Está bien ser joven y decir cosas, el Express Yourself que cantaba Madonna en los 80. Es un derecho el expresarse a esa edad, buscar tu propio discurso, a lo que ya no hay tanto derecho es a creer que eres el primero que ha dicho algo, despreciando todo lo anterior, actuando como si antes de ti nunca nadie lo hubiera formulado. Adanismo se llama, e Irene Montero lo practica mucho, creer que antes de ella no hubo nadie que protegiera a las mujeres, por ejemplo. Pobrecitas, más vale que llegué yo a la política, no deja de recordarnos la ministra de igualdad.
A esa actitud adolescente le añade la prepotencia de no asumir que su ley, la ley del sí es sí, lo que ha conseguido es reducir las penas a violadores llegando incluso a sacarlos de la carcel.
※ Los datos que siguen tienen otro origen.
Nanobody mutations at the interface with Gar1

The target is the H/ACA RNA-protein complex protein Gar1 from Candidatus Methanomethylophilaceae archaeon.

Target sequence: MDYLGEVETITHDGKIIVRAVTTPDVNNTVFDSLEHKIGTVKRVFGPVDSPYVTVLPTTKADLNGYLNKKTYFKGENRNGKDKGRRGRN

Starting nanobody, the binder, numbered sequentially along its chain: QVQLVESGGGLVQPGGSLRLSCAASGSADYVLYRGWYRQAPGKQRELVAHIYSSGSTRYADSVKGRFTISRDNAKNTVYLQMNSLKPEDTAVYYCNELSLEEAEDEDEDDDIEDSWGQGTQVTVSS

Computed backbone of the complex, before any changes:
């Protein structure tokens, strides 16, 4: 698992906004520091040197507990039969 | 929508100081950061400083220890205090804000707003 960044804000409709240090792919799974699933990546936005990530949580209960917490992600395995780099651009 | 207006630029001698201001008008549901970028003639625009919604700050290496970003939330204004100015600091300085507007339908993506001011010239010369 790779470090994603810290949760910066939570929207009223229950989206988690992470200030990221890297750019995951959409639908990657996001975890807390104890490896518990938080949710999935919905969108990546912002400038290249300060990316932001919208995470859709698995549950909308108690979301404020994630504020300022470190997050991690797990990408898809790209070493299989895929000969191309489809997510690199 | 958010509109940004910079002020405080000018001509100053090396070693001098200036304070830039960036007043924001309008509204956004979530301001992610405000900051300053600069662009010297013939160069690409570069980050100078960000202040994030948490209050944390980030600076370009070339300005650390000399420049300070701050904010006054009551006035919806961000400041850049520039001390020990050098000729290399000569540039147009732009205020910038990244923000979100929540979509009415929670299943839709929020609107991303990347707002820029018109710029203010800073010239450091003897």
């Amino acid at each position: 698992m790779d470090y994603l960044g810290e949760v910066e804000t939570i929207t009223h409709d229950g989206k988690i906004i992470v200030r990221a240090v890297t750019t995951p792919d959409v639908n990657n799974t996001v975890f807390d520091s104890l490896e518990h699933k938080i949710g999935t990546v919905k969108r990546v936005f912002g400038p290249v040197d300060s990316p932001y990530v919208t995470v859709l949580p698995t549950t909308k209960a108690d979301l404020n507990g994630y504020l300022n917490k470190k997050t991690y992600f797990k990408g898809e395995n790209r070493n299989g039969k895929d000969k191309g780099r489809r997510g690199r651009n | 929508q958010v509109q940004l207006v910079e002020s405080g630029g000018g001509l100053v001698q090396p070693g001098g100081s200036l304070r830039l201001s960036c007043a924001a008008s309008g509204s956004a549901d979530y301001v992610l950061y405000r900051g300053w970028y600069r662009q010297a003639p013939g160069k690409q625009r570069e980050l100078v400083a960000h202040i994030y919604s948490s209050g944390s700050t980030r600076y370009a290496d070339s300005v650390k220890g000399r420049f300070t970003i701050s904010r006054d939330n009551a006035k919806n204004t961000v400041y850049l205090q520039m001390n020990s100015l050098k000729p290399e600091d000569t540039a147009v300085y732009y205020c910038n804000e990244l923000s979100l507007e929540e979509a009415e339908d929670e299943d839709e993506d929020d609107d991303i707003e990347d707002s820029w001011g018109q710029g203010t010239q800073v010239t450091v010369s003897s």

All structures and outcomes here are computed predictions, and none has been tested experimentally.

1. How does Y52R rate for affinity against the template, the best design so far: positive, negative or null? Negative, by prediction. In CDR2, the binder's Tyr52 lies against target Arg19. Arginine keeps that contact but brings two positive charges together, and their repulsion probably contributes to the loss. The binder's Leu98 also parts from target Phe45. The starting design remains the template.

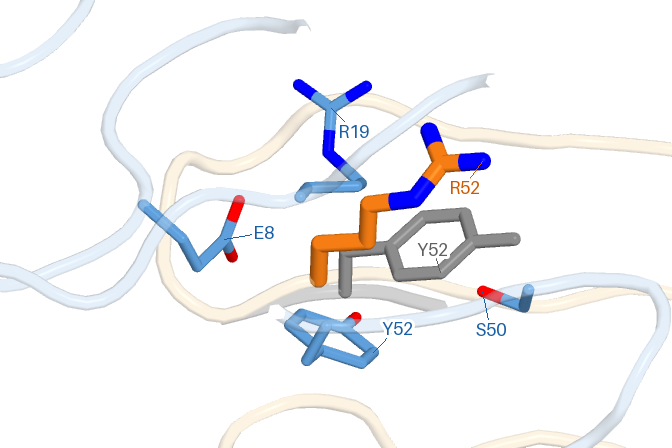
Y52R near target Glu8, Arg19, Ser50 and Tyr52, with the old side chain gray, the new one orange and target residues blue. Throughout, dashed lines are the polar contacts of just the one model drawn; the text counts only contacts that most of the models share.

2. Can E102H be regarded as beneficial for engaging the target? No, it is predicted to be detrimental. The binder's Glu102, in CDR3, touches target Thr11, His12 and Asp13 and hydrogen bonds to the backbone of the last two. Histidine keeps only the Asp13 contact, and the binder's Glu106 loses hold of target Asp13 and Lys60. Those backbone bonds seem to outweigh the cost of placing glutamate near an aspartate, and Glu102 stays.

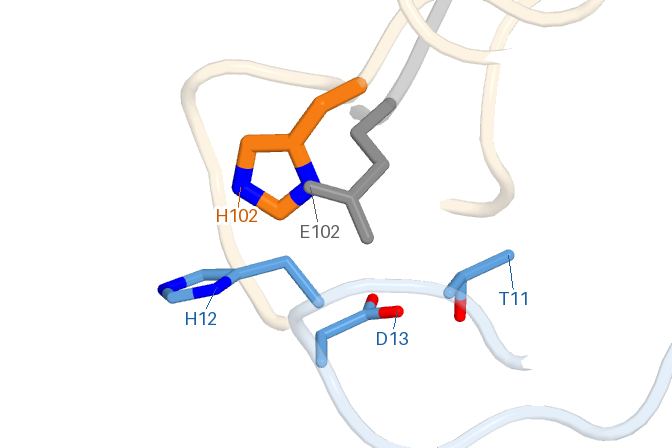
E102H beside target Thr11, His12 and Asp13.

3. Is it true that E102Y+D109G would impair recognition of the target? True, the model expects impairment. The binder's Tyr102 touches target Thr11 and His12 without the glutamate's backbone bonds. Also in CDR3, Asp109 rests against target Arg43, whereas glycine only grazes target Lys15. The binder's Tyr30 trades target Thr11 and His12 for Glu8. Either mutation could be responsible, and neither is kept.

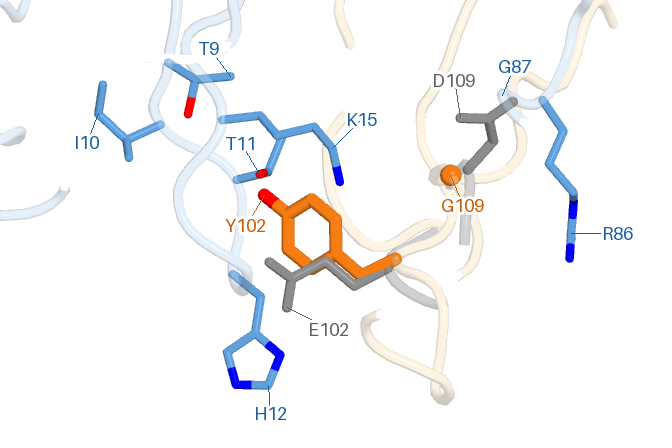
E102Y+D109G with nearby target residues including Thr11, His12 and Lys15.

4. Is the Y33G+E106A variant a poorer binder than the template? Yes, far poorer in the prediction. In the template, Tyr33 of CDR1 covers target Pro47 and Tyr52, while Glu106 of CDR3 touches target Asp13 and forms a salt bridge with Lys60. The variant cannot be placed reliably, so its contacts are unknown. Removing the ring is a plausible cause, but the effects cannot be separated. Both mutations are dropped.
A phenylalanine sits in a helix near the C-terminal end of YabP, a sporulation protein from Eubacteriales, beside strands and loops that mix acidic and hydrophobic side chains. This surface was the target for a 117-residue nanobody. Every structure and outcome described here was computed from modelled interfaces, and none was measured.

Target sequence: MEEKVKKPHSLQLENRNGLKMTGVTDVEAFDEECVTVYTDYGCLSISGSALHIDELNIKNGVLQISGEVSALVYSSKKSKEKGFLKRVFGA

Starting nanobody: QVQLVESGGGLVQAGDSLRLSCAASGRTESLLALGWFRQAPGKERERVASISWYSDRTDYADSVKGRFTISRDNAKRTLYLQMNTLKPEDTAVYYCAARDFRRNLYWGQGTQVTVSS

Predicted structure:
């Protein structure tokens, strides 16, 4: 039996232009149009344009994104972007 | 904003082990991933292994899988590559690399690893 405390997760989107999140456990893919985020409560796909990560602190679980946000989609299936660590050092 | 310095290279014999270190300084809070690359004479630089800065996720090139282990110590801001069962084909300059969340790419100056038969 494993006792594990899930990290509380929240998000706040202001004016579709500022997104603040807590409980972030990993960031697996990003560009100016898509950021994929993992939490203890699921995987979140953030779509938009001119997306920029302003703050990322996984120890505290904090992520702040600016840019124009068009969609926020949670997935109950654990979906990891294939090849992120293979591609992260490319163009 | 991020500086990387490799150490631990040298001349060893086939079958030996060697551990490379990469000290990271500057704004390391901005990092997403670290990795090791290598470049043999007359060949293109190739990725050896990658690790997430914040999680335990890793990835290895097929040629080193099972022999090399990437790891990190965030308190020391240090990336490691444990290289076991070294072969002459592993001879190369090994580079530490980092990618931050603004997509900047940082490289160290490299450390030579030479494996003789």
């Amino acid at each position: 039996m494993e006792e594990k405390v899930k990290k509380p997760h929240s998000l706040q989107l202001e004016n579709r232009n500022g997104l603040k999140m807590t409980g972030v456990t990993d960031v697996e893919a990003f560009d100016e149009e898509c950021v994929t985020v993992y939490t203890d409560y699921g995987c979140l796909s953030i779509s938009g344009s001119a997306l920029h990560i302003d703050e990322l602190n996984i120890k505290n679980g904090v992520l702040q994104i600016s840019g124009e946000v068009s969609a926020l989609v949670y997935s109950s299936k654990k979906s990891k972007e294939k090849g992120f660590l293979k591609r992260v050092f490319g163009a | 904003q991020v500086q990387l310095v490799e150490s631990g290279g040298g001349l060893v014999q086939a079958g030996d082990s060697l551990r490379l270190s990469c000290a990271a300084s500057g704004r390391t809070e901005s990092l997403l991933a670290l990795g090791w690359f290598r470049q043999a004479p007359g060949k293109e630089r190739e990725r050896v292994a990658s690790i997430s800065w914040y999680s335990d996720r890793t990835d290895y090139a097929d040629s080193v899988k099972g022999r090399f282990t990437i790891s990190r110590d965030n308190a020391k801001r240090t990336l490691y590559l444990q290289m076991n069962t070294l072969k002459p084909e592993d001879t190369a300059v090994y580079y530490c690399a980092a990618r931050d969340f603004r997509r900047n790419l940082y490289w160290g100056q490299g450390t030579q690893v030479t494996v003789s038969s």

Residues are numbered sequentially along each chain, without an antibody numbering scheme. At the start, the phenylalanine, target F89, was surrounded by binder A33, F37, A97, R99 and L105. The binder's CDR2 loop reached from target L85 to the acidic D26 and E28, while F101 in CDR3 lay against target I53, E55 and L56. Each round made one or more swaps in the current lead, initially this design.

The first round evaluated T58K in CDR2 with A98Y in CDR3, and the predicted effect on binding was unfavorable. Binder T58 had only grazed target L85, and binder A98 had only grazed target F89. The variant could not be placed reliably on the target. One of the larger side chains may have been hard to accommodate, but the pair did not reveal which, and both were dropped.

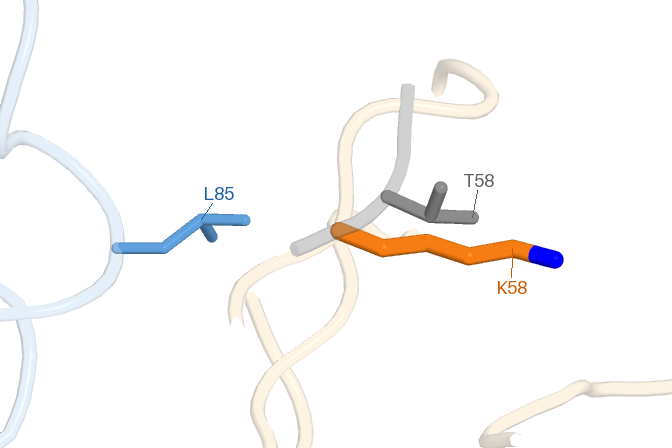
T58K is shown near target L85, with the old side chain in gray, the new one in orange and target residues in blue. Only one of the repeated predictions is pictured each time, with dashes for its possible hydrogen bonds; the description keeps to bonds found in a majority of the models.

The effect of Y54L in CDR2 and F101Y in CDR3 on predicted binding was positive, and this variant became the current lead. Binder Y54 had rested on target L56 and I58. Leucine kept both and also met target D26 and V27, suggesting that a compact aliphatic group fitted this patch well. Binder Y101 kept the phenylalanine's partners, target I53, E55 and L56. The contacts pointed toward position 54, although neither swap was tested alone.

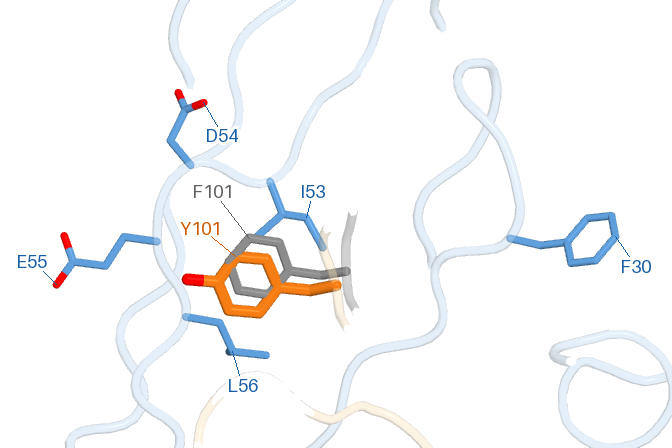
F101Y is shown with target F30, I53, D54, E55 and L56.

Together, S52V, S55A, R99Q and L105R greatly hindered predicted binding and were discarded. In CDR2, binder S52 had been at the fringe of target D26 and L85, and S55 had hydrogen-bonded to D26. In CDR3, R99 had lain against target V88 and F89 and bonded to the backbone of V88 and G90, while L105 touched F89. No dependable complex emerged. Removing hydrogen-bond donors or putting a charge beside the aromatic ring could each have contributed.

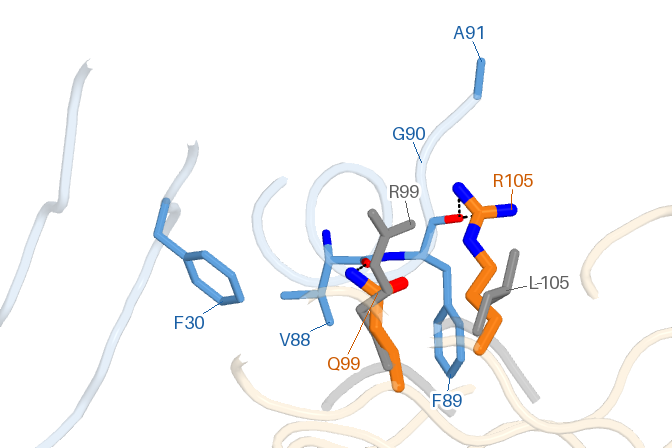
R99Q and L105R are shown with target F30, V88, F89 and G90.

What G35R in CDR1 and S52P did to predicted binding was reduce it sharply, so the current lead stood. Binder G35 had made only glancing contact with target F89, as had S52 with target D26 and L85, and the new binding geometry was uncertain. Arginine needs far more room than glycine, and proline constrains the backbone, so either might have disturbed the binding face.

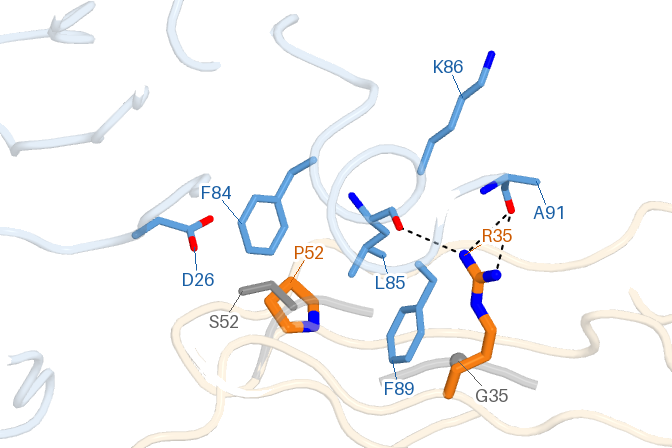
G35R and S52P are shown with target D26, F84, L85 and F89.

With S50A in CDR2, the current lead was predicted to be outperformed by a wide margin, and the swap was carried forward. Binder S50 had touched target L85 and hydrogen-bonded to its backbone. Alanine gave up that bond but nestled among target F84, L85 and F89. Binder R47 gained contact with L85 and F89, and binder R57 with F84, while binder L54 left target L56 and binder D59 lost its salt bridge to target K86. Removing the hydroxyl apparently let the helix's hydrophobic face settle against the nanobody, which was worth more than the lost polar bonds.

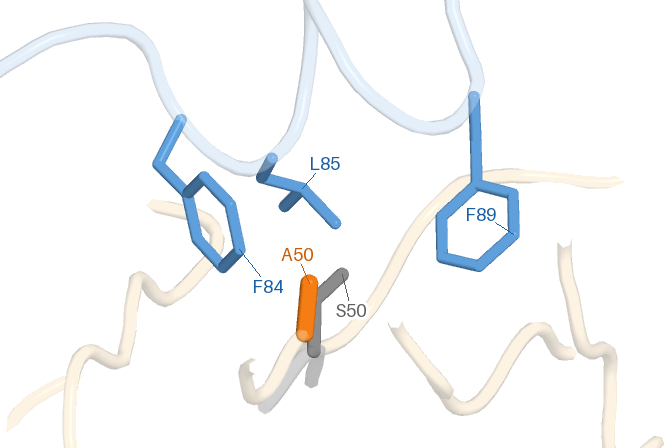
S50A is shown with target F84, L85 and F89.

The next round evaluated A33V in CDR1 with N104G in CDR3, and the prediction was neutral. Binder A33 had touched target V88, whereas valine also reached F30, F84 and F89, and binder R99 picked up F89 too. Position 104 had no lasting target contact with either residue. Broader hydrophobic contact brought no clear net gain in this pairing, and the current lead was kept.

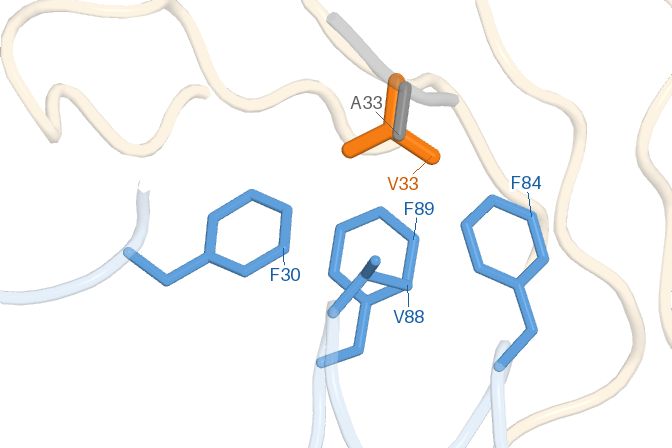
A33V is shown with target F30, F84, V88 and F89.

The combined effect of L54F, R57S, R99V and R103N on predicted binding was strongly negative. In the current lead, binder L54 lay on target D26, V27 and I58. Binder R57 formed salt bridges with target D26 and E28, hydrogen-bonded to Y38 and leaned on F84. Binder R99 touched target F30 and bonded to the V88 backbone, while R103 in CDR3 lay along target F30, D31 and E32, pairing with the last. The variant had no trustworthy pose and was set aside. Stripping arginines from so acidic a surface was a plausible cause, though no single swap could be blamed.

Es decir, ha desprotegido a las víctimas. Un clásico en la izquierda lo de ponerse de parte del criminal.
Esto no tendría mayor recorrido si el presidente del gobierno, Sánchez, que va de adulto, la hubiera cesado hace tiempo por juvenil y el PSOE no hubiera apoyado esa ley que siempre fue un despropósito. Pero Sánchez, que solo trabaja haciendo cuentas para quedarse un día más en la Moncloa -las mujeres le importan un pimiento en tanto en cuanto no le resten votos-, no lo hará nunca: si la echa se rompe la coalición que le permite veranear en Doñana con helicóptero un años más. Entre lo que sea, su dignidad como político incluida, y su sillón, elige siempre su sillón. Y eso es todo.